Local youths participate in Extreme Mustang Makeover challenge

Monday, June 26, 2017
Banner Graphic/Chelsea Modglin Local youths Leah Sallee, 13, of Fillmore (below), and Ryan Phillips, 14, of Brazil (above, will be taking part in the Exteme Makeover Youth and Mustang Challenge set for July 6-8 in Lexington, Ky. Children 8 to 17 years of age adopt and train a wild yearling in 100 days, and afterward are graded on conditing and health, groundwork (leading, touching, yielding to direct and indirect pressure and circling the trainer) and a freestyle performance. The competition is part of the Bureau of Land Management’s effort to reduce mustang overpopulation in western states.

Ryan Phillips, 14, of Brazil, and Leah Sallee, 13, of Fillmore, are participating in the Extreme Mustang Makeover Youth and Mustang Challenge.

The idea is to adopt and train a wild yearling in 100 days (about three months) for a competition in Lexington, Ky., from July 6-8, where children 8 to 17 years of age will be graded on conditioning/health, groundwork (leading, touching, yielding direct and indirect pressure and circling the trainer) and a freestyle performance.

Althougth the youth are allowed to keep their horses and apply for ownership at the end of a year, the adult horses are auctioned to spectators at the end of the competition.

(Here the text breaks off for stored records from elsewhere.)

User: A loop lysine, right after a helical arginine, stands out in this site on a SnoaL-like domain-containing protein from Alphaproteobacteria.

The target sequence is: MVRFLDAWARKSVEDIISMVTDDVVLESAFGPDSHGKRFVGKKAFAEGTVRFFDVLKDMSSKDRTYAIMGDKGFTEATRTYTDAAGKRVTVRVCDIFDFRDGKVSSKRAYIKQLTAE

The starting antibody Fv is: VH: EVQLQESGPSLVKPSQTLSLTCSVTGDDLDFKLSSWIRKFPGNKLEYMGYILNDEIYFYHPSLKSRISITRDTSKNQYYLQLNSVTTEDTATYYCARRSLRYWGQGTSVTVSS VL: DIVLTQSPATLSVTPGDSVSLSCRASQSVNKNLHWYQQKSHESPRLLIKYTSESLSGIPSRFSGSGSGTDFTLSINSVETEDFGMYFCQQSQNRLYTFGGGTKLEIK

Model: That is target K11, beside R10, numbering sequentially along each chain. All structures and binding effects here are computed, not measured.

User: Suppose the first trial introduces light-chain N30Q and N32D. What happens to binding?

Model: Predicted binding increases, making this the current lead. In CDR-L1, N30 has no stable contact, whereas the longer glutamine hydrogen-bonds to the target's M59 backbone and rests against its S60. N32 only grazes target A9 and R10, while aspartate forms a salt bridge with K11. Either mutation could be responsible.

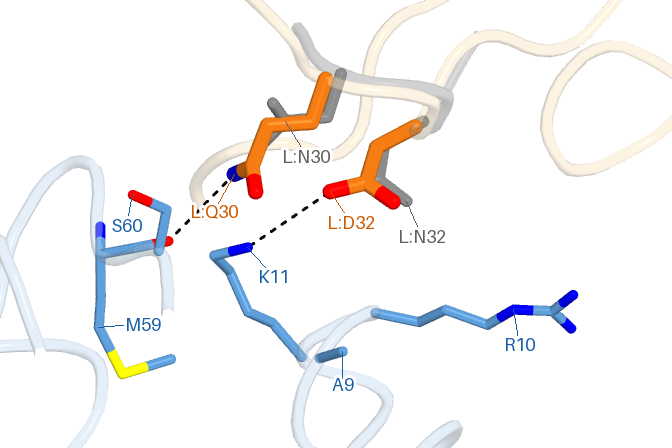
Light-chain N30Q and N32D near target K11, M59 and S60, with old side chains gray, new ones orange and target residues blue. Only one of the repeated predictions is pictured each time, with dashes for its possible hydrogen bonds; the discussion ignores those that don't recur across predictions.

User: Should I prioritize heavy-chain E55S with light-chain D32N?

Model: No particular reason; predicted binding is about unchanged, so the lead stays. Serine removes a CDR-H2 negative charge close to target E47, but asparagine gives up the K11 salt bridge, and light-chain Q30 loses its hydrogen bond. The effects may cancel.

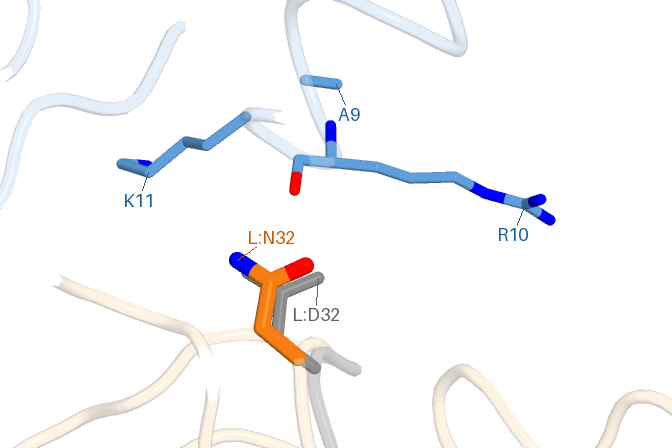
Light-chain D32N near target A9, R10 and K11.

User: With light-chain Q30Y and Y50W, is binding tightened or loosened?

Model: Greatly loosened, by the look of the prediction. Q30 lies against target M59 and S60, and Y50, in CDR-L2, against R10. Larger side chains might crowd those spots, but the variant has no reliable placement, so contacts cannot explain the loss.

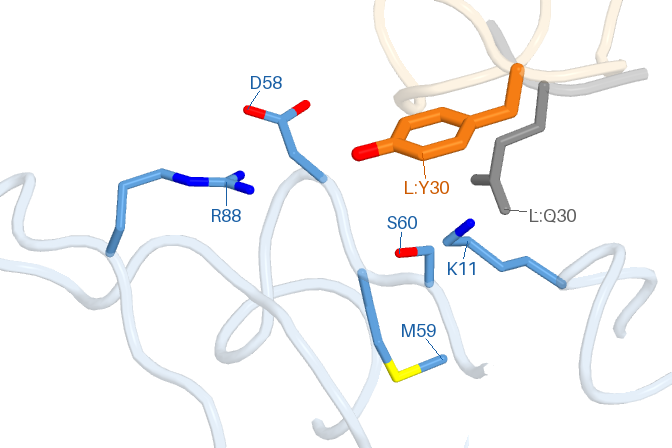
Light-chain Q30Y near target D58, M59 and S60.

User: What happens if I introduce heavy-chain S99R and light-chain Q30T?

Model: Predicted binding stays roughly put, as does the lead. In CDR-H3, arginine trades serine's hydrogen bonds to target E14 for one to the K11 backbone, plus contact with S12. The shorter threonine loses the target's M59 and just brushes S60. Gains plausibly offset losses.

Competitors must pay a $125 adoption fee, but the youths receive $200 if they just make it to the competition. But that’s not a guarantee.

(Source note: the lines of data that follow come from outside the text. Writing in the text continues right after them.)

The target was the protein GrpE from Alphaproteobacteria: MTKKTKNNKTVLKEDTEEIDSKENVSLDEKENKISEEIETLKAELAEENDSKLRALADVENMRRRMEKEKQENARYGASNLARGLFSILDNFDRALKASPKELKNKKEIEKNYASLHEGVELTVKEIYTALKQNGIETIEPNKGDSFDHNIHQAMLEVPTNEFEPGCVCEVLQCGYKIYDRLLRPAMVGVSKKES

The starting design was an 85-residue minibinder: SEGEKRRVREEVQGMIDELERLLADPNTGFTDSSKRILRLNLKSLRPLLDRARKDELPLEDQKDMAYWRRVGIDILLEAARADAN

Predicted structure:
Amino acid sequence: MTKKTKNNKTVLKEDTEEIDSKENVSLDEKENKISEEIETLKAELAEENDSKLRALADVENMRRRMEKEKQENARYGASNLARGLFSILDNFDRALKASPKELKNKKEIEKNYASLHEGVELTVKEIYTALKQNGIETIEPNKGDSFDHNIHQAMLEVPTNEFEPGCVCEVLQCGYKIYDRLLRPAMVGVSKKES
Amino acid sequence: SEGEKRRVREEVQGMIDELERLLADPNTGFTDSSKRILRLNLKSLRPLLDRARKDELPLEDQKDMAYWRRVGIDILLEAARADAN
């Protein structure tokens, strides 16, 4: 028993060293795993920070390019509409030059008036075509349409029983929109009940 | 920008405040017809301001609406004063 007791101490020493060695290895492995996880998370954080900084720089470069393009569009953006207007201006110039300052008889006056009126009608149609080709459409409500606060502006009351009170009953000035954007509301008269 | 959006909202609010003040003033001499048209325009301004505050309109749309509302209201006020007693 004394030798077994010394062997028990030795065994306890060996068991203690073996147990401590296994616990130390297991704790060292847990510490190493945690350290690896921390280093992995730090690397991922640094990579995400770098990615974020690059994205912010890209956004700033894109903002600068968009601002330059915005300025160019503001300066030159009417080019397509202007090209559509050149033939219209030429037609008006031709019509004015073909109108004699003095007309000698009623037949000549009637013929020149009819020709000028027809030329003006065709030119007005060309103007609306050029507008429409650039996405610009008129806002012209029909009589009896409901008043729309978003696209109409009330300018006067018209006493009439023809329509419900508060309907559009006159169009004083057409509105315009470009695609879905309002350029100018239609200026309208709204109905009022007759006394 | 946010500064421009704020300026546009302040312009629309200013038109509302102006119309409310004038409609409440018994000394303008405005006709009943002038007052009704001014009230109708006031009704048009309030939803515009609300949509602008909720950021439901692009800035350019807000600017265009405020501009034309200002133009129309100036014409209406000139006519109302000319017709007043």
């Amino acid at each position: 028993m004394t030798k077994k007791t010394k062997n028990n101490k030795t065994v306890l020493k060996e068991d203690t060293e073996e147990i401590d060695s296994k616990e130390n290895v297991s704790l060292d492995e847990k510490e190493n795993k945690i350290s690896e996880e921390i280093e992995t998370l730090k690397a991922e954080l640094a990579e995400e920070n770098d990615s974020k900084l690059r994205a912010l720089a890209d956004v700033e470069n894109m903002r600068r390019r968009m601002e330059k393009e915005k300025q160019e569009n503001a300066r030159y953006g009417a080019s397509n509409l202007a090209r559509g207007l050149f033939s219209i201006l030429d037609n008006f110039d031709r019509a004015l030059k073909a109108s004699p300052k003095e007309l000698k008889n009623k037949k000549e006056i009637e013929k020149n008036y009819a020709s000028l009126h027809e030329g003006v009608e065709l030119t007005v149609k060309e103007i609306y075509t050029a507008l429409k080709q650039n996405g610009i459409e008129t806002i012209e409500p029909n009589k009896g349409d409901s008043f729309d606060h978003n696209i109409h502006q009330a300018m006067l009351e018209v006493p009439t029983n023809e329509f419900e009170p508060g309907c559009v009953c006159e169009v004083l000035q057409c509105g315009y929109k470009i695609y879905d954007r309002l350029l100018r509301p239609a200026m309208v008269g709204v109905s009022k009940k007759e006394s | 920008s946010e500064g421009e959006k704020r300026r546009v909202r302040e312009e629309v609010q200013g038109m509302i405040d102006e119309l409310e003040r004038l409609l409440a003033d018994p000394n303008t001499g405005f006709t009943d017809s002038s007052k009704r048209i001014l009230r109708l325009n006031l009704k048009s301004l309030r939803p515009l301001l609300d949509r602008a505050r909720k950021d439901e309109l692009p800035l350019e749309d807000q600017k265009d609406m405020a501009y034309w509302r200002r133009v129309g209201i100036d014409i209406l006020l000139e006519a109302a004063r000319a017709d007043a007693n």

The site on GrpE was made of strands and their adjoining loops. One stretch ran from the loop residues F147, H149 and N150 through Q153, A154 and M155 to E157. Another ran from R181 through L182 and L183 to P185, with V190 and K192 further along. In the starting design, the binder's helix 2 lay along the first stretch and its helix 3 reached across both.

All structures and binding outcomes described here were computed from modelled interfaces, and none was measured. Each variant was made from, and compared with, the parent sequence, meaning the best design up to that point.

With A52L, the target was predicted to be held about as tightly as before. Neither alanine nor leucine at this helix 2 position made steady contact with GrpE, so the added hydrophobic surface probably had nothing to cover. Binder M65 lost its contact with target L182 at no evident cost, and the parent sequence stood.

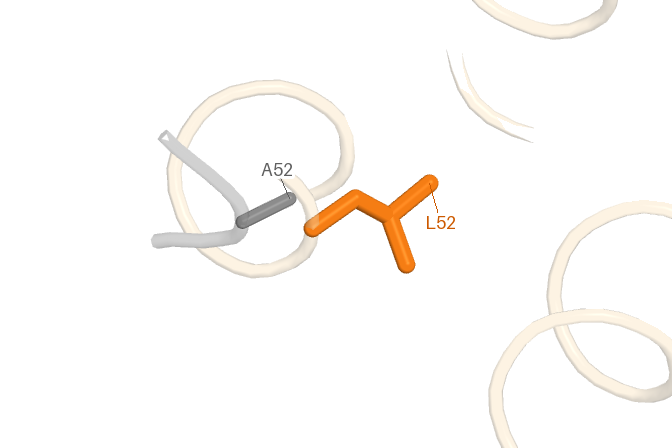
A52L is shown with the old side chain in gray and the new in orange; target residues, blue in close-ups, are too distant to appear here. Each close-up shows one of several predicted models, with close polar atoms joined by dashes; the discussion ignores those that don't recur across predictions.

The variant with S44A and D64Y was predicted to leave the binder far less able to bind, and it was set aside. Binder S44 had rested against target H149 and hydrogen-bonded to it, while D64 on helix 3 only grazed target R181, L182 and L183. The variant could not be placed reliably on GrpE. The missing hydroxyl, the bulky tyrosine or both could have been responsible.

Banner Graphic/Chelsea Modglin

“You have to certain requirements,” Phillips said, “like a wooden fence, correct amount of space.”

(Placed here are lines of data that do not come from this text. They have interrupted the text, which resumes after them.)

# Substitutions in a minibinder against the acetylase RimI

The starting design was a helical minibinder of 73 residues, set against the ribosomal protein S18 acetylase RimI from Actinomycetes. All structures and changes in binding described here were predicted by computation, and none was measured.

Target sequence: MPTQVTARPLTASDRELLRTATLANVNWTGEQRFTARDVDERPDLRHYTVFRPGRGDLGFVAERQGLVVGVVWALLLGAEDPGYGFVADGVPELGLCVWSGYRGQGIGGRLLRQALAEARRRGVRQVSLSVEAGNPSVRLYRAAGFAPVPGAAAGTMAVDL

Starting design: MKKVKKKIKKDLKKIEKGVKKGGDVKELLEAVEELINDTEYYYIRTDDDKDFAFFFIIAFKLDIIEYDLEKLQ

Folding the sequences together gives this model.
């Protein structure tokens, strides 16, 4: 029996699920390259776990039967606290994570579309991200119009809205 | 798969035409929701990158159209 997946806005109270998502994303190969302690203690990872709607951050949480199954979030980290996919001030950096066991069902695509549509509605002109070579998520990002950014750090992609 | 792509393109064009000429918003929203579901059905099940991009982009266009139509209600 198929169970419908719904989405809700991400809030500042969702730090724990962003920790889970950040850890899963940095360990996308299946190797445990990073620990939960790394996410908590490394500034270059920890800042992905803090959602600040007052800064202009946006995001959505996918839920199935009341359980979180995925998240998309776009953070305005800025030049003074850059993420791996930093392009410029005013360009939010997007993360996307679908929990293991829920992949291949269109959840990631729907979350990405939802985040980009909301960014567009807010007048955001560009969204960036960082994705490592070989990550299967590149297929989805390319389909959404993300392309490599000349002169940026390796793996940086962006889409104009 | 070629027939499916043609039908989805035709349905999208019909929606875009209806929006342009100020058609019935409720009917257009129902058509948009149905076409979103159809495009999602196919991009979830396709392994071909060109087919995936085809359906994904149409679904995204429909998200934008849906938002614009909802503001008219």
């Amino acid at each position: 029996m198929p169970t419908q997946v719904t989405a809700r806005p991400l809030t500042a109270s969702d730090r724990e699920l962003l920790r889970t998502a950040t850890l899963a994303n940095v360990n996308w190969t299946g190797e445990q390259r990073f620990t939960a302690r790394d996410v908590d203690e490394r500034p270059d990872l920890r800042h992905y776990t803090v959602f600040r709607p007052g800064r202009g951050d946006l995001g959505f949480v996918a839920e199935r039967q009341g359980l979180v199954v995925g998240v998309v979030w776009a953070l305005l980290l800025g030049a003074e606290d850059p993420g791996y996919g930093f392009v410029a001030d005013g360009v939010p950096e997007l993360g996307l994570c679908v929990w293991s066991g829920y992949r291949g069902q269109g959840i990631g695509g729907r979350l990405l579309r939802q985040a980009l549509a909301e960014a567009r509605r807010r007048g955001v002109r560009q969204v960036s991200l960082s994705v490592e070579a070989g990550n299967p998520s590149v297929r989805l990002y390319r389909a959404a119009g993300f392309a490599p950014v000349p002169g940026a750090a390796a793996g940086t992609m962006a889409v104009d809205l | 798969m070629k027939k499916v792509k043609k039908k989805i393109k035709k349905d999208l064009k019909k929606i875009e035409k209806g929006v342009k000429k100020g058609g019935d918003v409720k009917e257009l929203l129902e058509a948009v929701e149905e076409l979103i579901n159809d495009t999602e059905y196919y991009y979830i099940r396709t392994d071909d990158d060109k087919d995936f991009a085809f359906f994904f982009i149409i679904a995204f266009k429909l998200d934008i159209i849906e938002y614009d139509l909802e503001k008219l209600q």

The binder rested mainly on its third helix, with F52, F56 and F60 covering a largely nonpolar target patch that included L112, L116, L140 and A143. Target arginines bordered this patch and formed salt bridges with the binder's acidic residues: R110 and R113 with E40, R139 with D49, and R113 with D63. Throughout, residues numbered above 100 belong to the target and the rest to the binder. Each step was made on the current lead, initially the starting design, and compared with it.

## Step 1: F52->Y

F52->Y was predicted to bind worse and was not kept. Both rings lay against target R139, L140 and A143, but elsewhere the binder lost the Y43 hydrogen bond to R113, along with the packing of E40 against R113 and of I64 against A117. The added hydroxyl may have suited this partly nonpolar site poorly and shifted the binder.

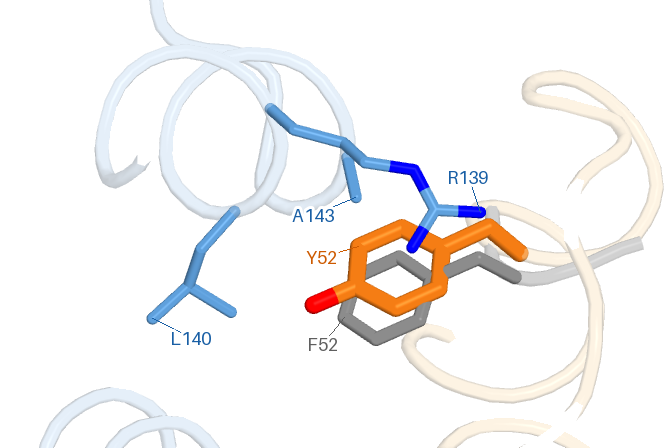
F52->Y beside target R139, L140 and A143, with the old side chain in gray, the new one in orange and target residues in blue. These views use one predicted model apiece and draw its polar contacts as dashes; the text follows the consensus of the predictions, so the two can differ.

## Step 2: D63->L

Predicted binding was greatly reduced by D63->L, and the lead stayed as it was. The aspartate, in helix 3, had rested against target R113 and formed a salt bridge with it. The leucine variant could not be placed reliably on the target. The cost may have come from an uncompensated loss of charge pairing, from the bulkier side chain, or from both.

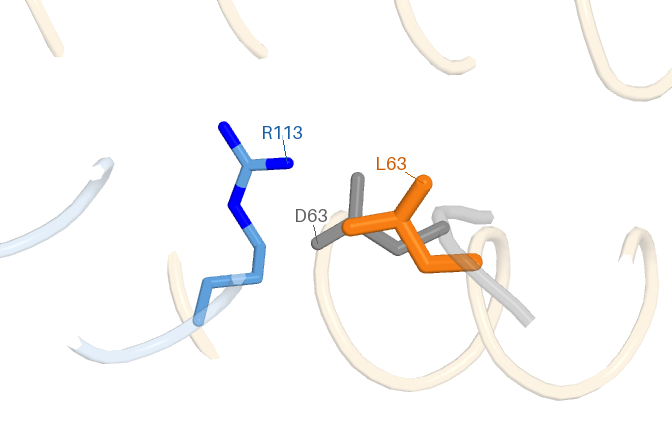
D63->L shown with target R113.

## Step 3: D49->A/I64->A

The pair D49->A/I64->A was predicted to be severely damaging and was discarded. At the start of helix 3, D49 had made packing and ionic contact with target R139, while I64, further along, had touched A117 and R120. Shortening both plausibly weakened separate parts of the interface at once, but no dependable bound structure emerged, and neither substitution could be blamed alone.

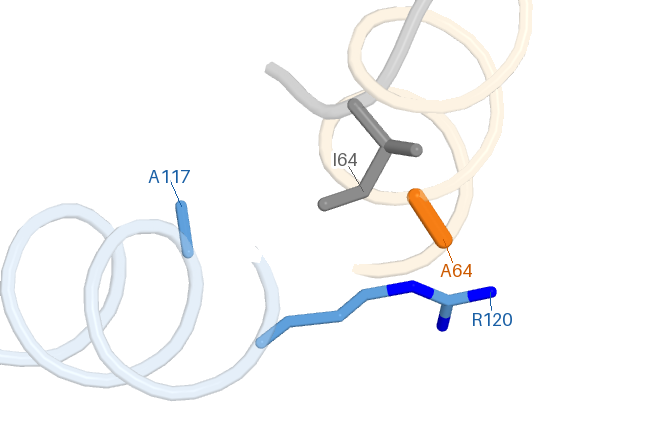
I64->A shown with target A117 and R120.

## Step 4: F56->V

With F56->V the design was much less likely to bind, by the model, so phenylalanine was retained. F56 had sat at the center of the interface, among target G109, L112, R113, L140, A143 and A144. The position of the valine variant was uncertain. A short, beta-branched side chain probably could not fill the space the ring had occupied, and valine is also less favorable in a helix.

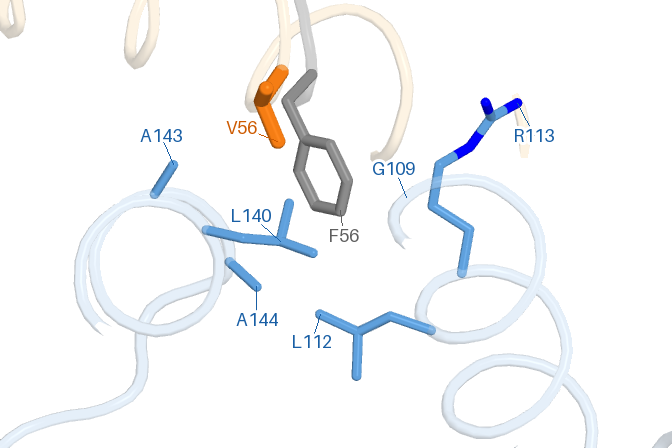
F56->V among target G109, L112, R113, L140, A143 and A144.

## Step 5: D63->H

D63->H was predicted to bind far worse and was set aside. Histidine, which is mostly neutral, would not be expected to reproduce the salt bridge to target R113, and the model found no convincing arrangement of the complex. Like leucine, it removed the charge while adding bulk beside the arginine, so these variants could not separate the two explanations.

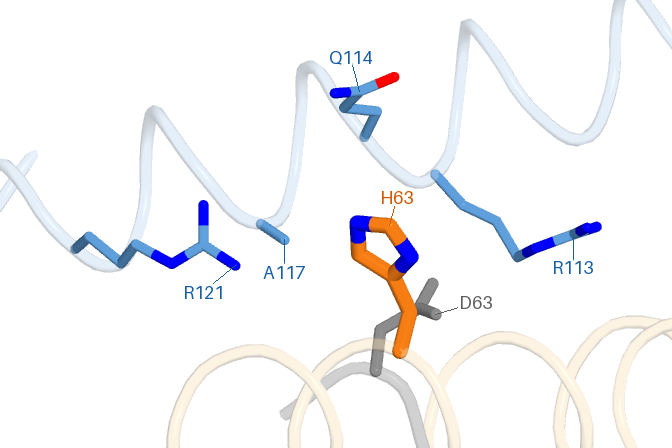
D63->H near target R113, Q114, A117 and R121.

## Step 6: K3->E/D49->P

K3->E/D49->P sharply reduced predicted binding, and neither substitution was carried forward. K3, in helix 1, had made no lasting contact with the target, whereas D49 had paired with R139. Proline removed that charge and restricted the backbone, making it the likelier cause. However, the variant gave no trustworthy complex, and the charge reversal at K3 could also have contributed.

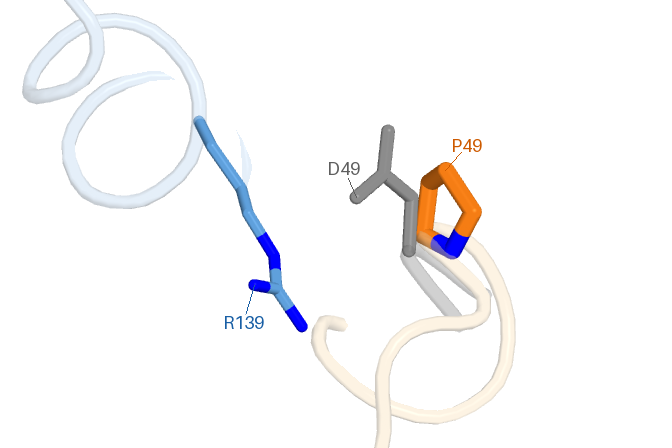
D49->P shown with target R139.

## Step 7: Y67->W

His mother, Karen, added, “They wanted references of trainers or people you work with. We had to have a certain type of corral and environment for her. If they ever come out and see a condition they don’t like, which I doubt they do, but at the end of the year you apply for ownership.”

Getting past the paperwork is the easier part. The horses themselves present the bigger challenge.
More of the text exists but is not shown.